You'll need a few components for this:
- A driver for your robot. This would be used to convert a standard ROS message into actual movements of your robot. For a robot arm, this "standard" message is usually the FollowJointTrajectoryAction
- A URDF file, which describes your robot's kinematics in an XML format. Typically, you would also want meshes if your robot for the URDF to be complete (meshes will be especially important for actual planning).
- Planning software. In ROS, most arm-planning work is being done in the MoveIt framework. MoveIt provides a setup tool that converts a URDF into a semantic understanding of what needs to be collision checked and what frames/joint groups are used for planning. The setup assistant will also give you a quick IK solver using the KDL framework. Later on, you might want to look at using the ikfast framework for a faster IK solver. MoveIt is able to send planned trajectories to a FollowJointTrajectoryAction.
Finally, you'll then need to actually write a small program to set the cartesian space goals you want the robot to move through.

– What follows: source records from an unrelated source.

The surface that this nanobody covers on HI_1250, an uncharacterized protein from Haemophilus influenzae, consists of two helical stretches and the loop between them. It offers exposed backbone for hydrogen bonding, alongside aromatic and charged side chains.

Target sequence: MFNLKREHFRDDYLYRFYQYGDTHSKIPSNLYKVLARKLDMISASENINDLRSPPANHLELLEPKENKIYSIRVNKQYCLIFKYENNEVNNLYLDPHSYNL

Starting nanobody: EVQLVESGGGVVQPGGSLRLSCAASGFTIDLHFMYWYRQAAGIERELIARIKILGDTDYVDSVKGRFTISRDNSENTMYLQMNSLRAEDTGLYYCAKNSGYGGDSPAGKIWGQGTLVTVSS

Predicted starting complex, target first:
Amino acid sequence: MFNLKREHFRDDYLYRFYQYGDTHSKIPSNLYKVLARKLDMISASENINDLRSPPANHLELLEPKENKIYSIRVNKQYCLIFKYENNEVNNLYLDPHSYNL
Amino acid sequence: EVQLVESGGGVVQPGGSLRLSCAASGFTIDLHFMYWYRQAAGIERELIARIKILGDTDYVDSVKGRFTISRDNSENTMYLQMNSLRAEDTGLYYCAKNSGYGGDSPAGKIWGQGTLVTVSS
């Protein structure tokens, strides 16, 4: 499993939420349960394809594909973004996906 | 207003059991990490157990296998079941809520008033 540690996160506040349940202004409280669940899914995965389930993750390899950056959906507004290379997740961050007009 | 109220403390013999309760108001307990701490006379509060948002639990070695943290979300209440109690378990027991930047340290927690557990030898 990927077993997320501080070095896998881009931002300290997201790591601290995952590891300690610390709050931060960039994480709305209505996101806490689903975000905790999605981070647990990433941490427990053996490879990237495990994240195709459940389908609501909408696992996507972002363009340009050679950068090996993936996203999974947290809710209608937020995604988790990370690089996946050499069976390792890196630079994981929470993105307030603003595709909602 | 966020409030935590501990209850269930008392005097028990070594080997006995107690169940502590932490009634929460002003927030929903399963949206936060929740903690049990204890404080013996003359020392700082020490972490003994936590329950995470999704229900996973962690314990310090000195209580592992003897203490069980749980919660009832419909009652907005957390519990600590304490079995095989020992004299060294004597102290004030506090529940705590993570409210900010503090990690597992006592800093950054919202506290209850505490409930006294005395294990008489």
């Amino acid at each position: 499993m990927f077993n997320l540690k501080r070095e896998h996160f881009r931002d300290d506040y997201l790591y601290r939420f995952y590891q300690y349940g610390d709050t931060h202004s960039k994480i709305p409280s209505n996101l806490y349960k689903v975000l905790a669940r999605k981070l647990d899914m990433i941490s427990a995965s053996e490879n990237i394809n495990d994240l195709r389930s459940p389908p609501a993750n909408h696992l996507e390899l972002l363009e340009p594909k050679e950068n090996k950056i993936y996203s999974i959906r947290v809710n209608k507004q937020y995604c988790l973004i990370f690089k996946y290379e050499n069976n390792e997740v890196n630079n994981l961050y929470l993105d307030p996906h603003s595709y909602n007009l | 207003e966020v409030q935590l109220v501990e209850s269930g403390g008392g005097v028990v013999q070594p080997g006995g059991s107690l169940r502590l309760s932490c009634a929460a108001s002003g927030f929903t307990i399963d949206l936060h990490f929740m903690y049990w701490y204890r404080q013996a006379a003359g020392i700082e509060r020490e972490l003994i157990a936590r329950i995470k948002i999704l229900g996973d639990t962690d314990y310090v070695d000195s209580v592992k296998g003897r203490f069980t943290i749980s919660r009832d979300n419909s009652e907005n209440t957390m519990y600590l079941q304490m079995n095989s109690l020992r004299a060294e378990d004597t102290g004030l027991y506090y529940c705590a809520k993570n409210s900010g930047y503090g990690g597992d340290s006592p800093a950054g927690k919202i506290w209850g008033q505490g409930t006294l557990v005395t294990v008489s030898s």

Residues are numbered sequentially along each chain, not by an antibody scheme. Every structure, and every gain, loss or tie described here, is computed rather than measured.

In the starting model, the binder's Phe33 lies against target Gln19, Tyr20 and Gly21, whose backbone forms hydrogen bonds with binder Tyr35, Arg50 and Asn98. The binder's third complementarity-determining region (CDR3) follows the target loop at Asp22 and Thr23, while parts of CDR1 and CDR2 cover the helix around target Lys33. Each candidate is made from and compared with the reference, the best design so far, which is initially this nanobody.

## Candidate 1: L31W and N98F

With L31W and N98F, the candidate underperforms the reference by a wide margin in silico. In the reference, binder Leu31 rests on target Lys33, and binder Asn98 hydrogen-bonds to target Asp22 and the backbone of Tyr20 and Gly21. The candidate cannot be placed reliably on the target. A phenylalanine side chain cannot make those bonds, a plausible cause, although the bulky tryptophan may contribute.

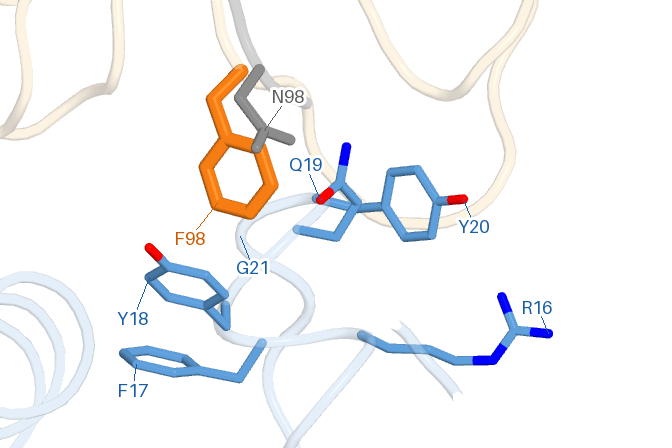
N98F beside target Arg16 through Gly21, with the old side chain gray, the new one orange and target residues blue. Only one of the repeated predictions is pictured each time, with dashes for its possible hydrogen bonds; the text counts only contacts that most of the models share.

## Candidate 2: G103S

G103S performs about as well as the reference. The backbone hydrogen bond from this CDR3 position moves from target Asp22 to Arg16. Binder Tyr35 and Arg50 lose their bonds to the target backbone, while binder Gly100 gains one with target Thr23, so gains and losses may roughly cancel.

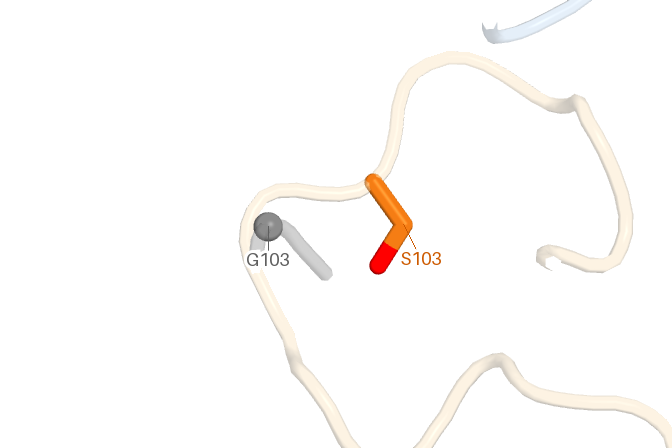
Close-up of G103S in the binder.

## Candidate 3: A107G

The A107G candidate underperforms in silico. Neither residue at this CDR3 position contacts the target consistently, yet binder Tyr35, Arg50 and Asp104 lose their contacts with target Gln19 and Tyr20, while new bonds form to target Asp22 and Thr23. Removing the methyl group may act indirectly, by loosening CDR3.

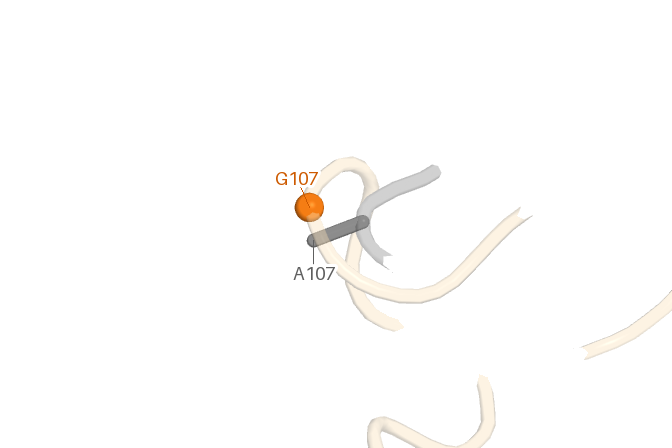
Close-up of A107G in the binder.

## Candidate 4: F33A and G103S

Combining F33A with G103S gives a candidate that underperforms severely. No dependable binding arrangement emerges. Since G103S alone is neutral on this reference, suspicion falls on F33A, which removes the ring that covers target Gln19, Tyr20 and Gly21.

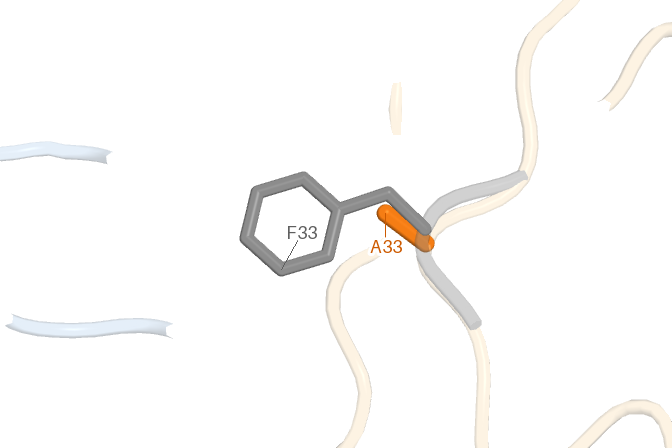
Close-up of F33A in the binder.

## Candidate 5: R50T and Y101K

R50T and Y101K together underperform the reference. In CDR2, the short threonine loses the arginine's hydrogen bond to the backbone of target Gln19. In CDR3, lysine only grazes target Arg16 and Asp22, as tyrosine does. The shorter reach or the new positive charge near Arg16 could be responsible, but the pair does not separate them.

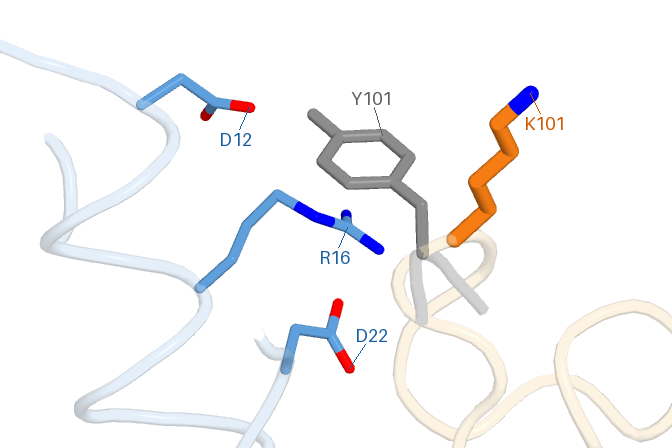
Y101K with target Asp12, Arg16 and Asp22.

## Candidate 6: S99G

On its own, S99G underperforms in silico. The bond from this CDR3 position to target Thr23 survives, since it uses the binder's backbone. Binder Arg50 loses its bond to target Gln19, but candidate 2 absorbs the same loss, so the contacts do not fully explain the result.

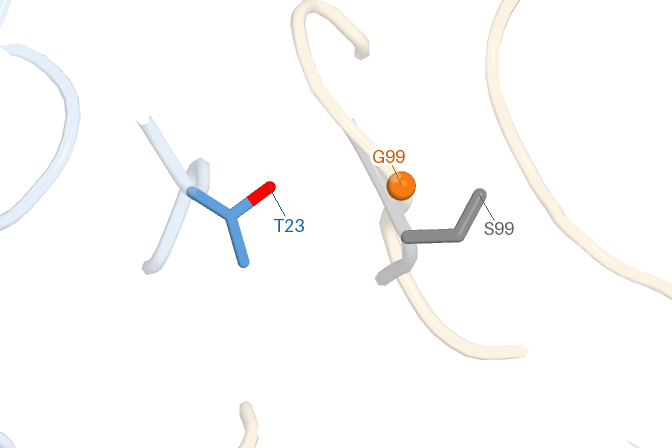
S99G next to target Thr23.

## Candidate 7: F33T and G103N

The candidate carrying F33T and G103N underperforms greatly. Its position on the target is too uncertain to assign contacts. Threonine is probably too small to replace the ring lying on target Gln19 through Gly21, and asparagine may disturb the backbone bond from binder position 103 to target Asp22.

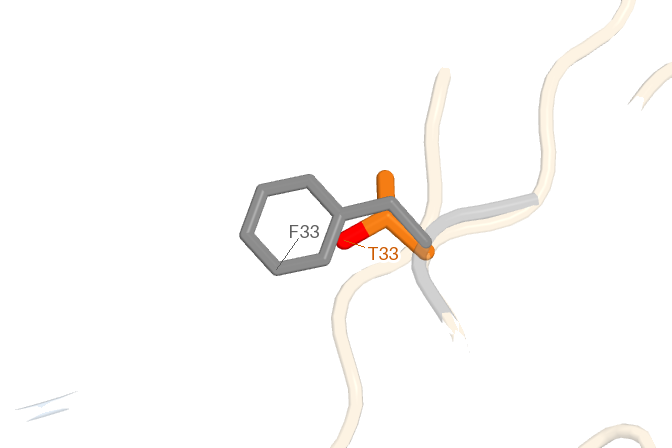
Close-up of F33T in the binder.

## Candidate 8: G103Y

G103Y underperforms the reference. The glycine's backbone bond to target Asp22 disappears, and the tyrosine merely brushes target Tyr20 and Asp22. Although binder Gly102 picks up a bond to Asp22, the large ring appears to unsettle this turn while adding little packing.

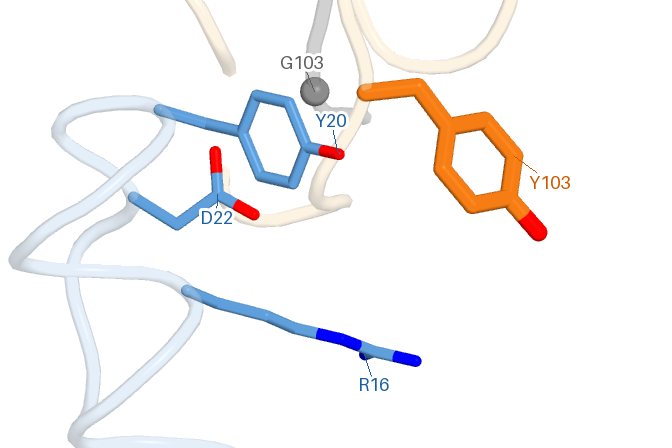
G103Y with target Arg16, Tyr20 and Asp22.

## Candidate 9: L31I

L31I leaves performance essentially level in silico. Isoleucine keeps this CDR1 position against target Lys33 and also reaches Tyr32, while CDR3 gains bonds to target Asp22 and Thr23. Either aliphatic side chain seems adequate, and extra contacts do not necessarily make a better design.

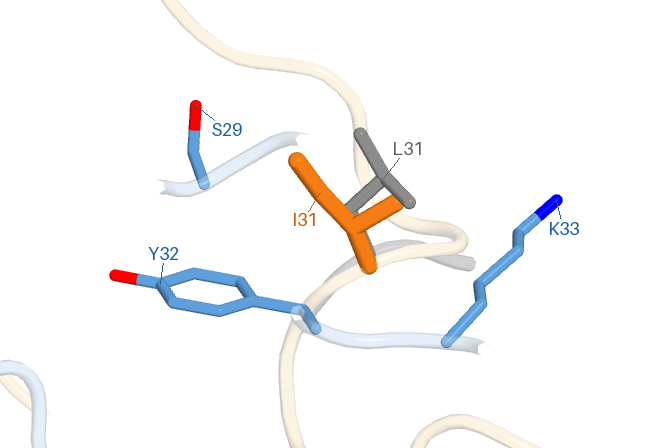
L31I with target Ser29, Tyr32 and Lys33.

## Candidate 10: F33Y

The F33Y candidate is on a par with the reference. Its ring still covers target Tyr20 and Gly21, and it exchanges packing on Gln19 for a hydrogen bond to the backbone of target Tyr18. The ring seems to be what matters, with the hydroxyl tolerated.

There are several tutorials within MoveIt on how to send these goals, or you can even use the RVIZ MotionPlanning plugin to move the arm around visually at first within RVIZ.
Clearly, there is quite a bit of setup to bring a new platform up under ROS. Depending on what you are doing, it may pay off though. If you are just going to do the same motion over and over again, and you only plan to program it once, then all this work may not pay off. However, if you want to do online planning, integration of perception, etc, then the capabilities that ROS/MoveIt provides (IK/FK solvers, collision-free planning, visualization) are probably worth the effort.